4. Large size if just fine
I’m using iMovie for all of my editing on the iPhone. It certainly has it’s limitations but for the most part, it’s really quite fine for simple editing. In fact, I prefer the title option on the mobile version of iMovie to the desktop one. It’s classier in my opinion.
However, as noted, longer videos have exceeded the Posterous 100MB limit. This forced me to downgrade my export to Large vs HD and guess what, nobody noticed. So keep that in mind when you’re exporting. Not only does the smaller file size take up less room on your phone, it takes a lot less time to upload too.
NOTE: if you want to run a title bar across the your entire video, like I do on Talking With Tom, you’ll need to edit your video, export it to your camera roll and then import that video to iMovie as a new project. Then add your titling information and export again. You can export the first version as HD and then just export the final video as Large if you’re worried about any size limitations. This will keep a single title bar running the entire movie.
5. Make sure you’re viewing in 16:9 mode
The iPhone will natively shoot in this format but if you don’t double tap the screen before you start shooting — so that you get the black bars top/bottom – you won’t see everything you’re videoing. So be sure to get the phone’s display into that 16:9 ratio and frame accordingly. Trust me, it makes a difference. We won’t say how I learned this beauty. 😉
6. Use a tripod
The trick is to move your hands off the camera, which is why a handheld support might be enough. But if you’re planning on doing any kind of mobile video that involved you physically moving… check out the Smoothee. It’s truly an incredible tool that creates Hollywood like smooth videos. Here is one that I shot — just goofing off… look at how smooth the movement around the subject is and then try and duplicate it yourself with your iPhone… or any mobile video camera for that matter.
7. Let it roll
Actually this goes for pretty much any video production… the best stuff will almost always comes before and after the subject thinks the camera is off.
Let that baby roll and you’ll be surprised at what kind of content you capture. Even the most camera friendly folks become instantly more guarded when when they know the camera is rolling… off the record rules. So use it to your advantage, just make sure you get their permission to use the “oh we were recording that…” footage.

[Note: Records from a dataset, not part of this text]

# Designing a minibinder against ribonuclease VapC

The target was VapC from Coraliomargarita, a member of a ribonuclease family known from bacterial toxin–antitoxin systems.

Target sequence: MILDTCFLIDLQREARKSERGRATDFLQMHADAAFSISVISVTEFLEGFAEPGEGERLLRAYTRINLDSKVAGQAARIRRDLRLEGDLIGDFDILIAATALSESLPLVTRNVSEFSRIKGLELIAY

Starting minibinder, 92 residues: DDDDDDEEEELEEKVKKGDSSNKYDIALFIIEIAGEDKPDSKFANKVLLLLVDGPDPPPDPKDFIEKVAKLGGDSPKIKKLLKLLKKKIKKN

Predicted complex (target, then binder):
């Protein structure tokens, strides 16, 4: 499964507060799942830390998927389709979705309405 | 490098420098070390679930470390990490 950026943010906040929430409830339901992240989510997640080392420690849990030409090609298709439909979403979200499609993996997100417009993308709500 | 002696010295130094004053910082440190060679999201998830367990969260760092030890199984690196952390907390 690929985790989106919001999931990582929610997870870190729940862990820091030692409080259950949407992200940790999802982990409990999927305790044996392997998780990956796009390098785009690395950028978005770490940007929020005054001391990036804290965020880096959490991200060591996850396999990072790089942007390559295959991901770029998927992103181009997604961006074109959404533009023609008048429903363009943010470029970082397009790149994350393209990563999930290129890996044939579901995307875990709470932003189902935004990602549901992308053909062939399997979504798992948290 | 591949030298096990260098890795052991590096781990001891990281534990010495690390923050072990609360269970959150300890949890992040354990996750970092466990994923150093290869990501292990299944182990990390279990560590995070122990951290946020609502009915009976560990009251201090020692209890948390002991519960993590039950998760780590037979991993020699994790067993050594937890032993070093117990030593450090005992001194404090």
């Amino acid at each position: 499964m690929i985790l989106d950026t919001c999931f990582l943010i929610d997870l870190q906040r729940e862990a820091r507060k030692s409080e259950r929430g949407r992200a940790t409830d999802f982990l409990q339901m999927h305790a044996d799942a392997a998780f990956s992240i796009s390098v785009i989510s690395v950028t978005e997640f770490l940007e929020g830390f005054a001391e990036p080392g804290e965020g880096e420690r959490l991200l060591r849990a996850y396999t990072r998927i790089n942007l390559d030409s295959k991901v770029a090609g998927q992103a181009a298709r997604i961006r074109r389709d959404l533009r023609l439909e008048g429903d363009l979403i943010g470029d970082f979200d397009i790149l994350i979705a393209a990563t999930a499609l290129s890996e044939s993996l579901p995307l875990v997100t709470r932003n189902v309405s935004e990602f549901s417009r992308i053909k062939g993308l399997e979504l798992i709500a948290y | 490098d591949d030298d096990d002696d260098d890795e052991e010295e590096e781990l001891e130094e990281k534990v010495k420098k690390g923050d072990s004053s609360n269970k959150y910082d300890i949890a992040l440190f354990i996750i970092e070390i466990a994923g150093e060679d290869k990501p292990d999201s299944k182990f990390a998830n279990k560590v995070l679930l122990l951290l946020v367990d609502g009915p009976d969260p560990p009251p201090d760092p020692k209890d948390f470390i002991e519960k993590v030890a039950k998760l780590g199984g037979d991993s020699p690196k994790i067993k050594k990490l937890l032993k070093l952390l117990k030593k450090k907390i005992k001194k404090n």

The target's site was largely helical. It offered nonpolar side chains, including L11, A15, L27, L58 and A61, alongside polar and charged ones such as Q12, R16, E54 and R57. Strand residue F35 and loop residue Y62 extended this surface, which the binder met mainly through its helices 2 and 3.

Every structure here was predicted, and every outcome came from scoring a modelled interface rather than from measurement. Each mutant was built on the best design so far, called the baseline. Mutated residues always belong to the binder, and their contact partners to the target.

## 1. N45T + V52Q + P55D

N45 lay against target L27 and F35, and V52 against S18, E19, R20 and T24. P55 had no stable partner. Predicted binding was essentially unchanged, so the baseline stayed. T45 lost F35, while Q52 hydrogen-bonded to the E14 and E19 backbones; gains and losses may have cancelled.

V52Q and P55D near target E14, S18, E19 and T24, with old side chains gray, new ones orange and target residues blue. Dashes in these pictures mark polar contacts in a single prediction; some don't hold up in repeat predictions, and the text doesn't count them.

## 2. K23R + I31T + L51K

8. Leave room before and after
When you’re editing on iMovie (for iPhone) you’ll need a few extra seconds of “dead footage” before and after each take. For whatever reason, iMovie seems to trim the shots by a few extra milliseconds and if you haven’t left a bit of room you’ll regret it.
Also, iMovie has this weird quirk — sometimes it won’t recognize the videos on your camera roll. If that happens, you have to go into the camera roll and slightly trim the video (either beginning or end — matters not) and save as a NEW clip so that iMovie will then recognize the clip and allow you to import it for editing. Again, if you’ve left a few (3 seconds) front and back on each clip… this won’t be a problem.
So… that’s what I’ve learned. What about you? I’m sure some of you have been playing with the iPhone as a video capture tool…what tricks and techniques have you learned. Care to share?